Opinion
No. 76-1772.
February 7, 1978.
Appeal from the Circuit Court, Dade County, Gene Williams, J.
Bennett H. Brummer, Public Defender and Paul Morris, Asst. Public Defender and Thomas Wills, Sp. Asst. Public Defender, for appellant.
Robert L. Shevin, Atty. Gen. and Joel D. Rosenblatt, Asst. Atty. Gen. and Lonworth Butler, Legal Intern, for appellee.
Before PEARSON, HENDRY and NATHAN, JJ.
Appellant was charged with and convicted of burglary, in violation of Section 810.02, Florida Statutes (1975). He appeals his conviction and sentence.
The evidence showed that appellant was seen as he climbed over a six-foot wall into the enclosed parking area which surrounds the business structure in which Courtesy Ford, Inc. conducts its operations. Upon arrival, police found appellant hiding under a van in the parking area. There was no evidence of actual entry into the building itself.

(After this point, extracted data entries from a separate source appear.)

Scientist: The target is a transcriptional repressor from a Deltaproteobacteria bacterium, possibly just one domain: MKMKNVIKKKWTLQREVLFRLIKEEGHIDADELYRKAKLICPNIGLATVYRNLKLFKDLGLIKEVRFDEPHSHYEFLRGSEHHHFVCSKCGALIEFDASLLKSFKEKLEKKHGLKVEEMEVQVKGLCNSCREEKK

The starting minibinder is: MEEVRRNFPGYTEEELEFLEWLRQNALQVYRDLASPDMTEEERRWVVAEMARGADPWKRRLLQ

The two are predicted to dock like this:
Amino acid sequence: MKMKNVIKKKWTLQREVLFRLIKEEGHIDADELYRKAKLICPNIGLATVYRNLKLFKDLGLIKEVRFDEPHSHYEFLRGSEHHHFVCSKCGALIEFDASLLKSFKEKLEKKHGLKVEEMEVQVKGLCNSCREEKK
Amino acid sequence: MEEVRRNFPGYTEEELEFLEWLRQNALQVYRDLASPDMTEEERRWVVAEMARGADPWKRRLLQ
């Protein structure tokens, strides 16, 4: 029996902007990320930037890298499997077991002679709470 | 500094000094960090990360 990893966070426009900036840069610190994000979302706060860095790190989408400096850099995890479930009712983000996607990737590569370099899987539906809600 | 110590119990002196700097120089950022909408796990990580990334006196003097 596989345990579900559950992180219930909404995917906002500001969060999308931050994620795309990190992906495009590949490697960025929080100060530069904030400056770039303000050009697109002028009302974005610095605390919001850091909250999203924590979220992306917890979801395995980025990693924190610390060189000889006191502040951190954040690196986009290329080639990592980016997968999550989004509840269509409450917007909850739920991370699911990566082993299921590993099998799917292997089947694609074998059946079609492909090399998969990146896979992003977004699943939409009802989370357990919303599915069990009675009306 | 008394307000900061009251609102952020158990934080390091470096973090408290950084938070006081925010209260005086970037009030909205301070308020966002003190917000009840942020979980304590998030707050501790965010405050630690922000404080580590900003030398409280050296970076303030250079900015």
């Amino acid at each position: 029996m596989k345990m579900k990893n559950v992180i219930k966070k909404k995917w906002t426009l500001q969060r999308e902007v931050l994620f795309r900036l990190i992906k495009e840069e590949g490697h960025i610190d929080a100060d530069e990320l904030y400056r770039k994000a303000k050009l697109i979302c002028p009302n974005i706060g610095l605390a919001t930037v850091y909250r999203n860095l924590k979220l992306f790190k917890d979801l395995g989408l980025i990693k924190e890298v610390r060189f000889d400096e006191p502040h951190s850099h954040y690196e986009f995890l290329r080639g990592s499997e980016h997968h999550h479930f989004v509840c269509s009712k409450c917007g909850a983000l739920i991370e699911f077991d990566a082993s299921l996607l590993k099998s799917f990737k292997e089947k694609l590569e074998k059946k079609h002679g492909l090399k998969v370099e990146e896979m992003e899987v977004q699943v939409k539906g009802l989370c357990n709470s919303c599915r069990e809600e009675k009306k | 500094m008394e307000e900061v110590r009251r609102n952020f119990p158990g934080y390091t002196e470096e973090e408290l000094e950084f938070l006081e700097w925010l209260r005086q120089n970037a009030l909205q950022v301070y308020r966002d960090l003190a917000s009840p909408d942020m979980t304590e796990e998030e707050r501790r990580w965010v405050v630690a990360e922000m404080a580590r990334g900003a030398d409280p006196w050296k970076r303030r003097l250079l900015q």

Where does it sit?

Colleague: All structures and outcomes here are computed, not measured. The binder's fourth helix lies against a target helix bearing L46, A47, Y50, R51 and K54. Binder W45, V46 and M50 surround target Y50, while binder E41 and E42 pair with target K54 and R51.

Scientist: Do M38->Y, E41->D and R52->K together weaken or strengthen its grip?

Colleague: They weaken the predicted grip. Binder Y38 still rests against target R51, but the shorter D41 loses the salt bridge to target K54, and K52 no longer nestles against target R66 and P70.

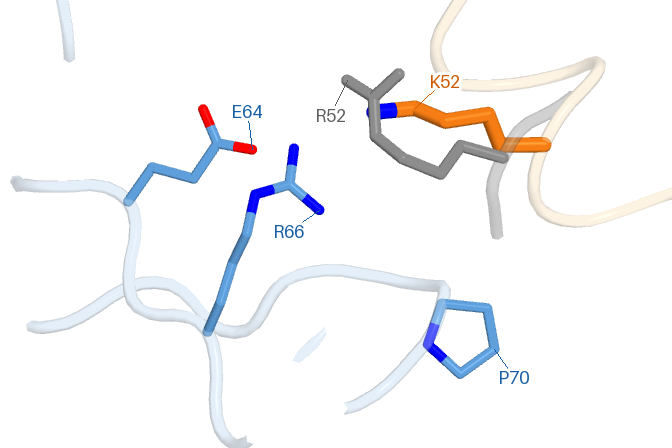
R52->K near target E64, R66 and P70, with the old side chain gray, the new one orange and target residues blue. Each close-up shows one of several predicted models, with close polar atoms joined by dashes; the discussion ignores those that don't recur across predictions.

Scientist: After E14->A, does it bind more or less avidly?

The primary point for our consideration is whether the trial court erred in denying appellant's motion for judgment of acquittal in light of Sections 810.02 and 810.011(1), Florida Statutes (1975). More specifically, appellant contends that the term "curtilage" has meaningful applications when associated only with a dwelling and can not be applied sub judice, where the information charged and the evidence showed only that appellant had unlawfully entered the parking area of a commercial establishment with the intent to commit an offense therein.
In light of the clear language of Sections 810.02 and 810.011, Florida Statutes (1975), we must reject appellant's contention. Section 810.02 provides:
"(1) `Burglary' means entering or remaining in a structure or a conveyance with the intent to commit an offense therein, unless the premises are at the time open to the public or the defendant is licensed or invited to enter or remain." [Emphasis added.]
Pursuant to Section 810.011, "structure" is defined as:
" any building of any kind, either temporary or permanent, which has a roof over it, together with the curtilage thereof." [Emphasis added.]
Accordingly, the unlawful entry of appellant into the parking lot (curtilage) surrounding the business structure with intent to commit an offense (larceny) was a burglary, notwithstanding the fact that appellant did not enter the structure and the curtilage was of a business property and not a dwelling.
The other point raised by appellant is addressed to an alleged "fatal variance" between the charge stated in the information and the proof adduced at trial. After considering this point, we find it to be without merit. Fitzgerald v. State, 227 So.2d 45 (Fla. 3d DCA 1969).
Therefore, the judgment and sentence are affirmed.
Affirmed.
The opinion of the majority appears to me to be a noble attempt to remedy a faulty statute. While I cannot quarrel with the public policy involved or the wholesome effect of the holding, I must, in intellectual honesty, point out that there is no way that the legal term "curtilage" can be interpreted to mean an industrial plant surrounded by a wall. See Powelson v. Lake Placid Co., 281 App. Div. 1054, 121 N.Y.S.2d 139 (1953); and Turknett v. State, 254 P. 985 (Okla. Cr. 1927).
"In its most comprehensive and proper legal signification, it [curtilage] includes all that space of ground and buildings thereon which is usually inclosed within the general fence immediately surrounding a principal messuage [dwelling house] and outbuildings, and yard closely adjoining to a dwelling-house, but it may be large enough for cattle to be levant and couchant therein. 1 Chit. Gen.Pr. 175." Black's Law Dictionary (4th Ed. 1957).
"A small court, yard, garth, or piece of ground attached to a dwelling-house, and forming one enclosure with it, or so regarded by the law; the area attached to and containing a dwelling-house and its out-buildings. Now mostly a legal or formal term, but in popular use in the south-west, where it is pronounced, and often written, courtledge." Oxford English Dictionary, vol. II (1933).